コントローラーをぽいっと放り投げて、東堂の方を向けばお得意の「ウザくはないな!」が返ってきた。いや、ウザいです。


「よし、ゲームの電源を今すぐ切って外に散歩に行こうじゃないか」
「えー、この前も東堂の我儘に付き合ったじゃん〜」
「わ、我儘!?名前の為を思ってだな!」
「たまには一緒にゲームしよー」


ごちゃごちゃ言ってる東堂の手を無理やり引っぱって、隣に座らせる。そして有無を言わさず東堂の手にコントローラーを握らせた。


「な...!やらんぞ!」
「やろうよ〜、ねえねえ」
「だめだ!名前は放っておいたらずっと篭もりきりだからな!最後に体を動かしたのはいつだ?」
「先週かなあ?ほら、東堂とセッ」
「言わんでいい!」
「またまた〜、ノリノリだったじゃないですか〜」
「だから!言わんでいい!」


うわー、顔赤〜い。ピュアだよねー。からかいがいあるよねー。イケメンの癖にこういう話するとこれだもん。ファンクラブのみなさーん!東堂って実はすんごいむっつりなんですよー!って...言いふらしたくなる。ファンクラブの皆さんが知ったらどう思うかね、うぷぷ。まあ、私だけが知ってれば良いから言わないんですけど〜。

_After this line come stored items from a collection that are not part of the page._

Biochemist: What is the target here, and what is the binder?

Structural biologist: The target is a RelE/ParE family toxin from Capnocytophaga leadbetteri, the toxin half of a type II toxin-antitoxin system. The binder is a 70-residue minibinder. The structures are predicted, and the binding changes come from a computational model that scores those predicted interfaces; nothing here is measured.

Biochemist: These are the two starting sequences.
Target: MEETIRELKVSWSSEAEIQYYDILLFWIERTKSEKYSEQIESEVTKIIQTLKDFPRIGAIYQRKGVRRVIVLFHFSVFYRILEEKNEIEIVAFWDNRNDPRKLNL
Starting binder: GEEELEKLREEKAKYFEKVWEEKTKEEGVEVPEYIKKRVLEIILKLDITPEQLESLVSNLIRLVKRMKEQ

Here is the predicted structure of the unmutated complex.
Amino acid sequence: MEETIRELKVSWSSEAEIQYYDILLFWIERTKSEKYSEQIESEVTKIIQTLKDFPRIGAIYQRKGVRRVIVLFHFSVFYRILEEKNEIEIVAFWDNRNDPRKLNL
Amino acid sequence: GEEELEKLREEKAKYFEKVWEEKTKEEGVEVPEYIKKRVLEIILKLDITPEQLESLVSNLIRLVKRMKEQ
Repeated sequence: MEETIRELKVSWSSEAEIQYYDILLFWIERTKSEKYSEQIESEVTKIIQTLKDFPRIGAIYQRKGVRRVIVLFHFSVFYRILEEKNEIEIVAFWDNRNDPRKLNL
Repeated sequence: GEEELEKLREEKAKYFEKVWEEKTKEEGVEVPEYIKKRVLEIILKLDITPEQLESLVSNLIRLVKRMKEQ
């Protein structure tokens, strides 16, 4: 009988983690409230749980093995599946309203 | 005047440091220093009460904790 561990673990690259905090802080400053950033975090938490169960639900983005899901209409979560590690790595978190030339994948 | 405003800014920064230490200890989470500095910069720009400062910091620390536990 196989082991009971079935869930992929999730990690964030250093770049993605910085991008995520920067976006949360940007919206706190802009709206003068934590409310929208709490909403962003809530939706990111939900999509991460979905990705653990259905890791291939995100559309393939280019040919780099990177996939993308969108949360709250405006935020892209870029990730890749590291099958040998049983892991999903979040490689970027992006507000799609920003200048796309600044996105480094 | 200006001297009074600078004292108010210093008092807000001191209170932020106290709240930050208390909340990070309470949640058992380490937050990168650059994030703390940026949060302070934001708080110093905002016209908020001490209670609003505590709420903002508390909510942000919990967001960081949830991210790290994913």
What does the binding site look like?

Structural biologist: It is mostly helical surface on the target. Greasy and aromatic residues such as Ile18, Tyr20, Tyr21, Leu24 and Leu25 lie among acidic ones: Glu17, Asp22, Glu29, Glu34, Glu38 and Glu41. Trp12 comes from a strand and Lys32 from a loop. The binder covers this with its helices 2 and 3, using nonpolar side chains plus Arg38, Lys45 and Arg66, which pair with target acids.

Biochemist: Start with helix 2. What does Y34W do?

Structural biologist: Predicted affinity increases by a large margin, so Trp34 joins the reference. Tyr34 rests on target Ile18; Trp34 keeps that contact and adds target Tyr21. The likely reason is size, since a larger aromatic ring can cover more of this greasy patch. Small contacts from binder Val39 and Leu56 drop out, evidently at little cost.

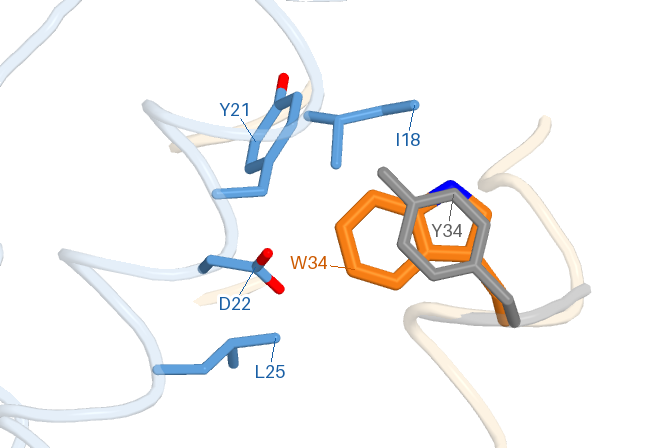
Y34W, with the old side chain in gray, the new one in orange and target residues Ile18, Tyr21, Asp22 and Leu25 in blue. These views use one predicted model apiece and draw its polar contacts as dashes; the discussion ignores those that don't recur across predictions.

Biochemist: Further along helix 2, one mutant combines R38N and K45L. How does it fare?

「そんじゃ、ここ座らせてよ。イチャイチャしながら一緒にゲームしよ?」


胡座をかく東堂の膝の上をちょんちょん、とつついてみる。案の定、顔を真っ赤にしつつ...コホンとひとつ咳払いして「今日だけだからな」と東堂名物甘やかしモードに突入した。よっしゃ。内心ガッツポーズしながら失礼します、とそこへ座る。


「ねえ、兄ちゃんの部屋から面白いもの持ってきたんだ〜」
「ちゃんと借りますって言ってから持ってきたんだろうな?」
「あーはいはい次から気をつけます」


お説教モードに切り替わった東堂のぶつくさを右から左にさよならして、よいしょと借りたゲームをセット。オープニングが流れ始めたのに、未だに喧しい東堂の頬をむにっと摘んで黙らせて、二人でそれを眺める。複数の女の子達が一通りキャッキャウフフし終わったら、タイトルがデカデカと表示された。


「どきどきメモリアル...ってなんだ?」
「ほら、東堂モテモテだからさあ?恋愛ゲームとか得意かなって」


煽ててみせると、頭の上の東堂がニヤニヤし始めたのが空気でわかる。なんてチョロい男なのでしょう。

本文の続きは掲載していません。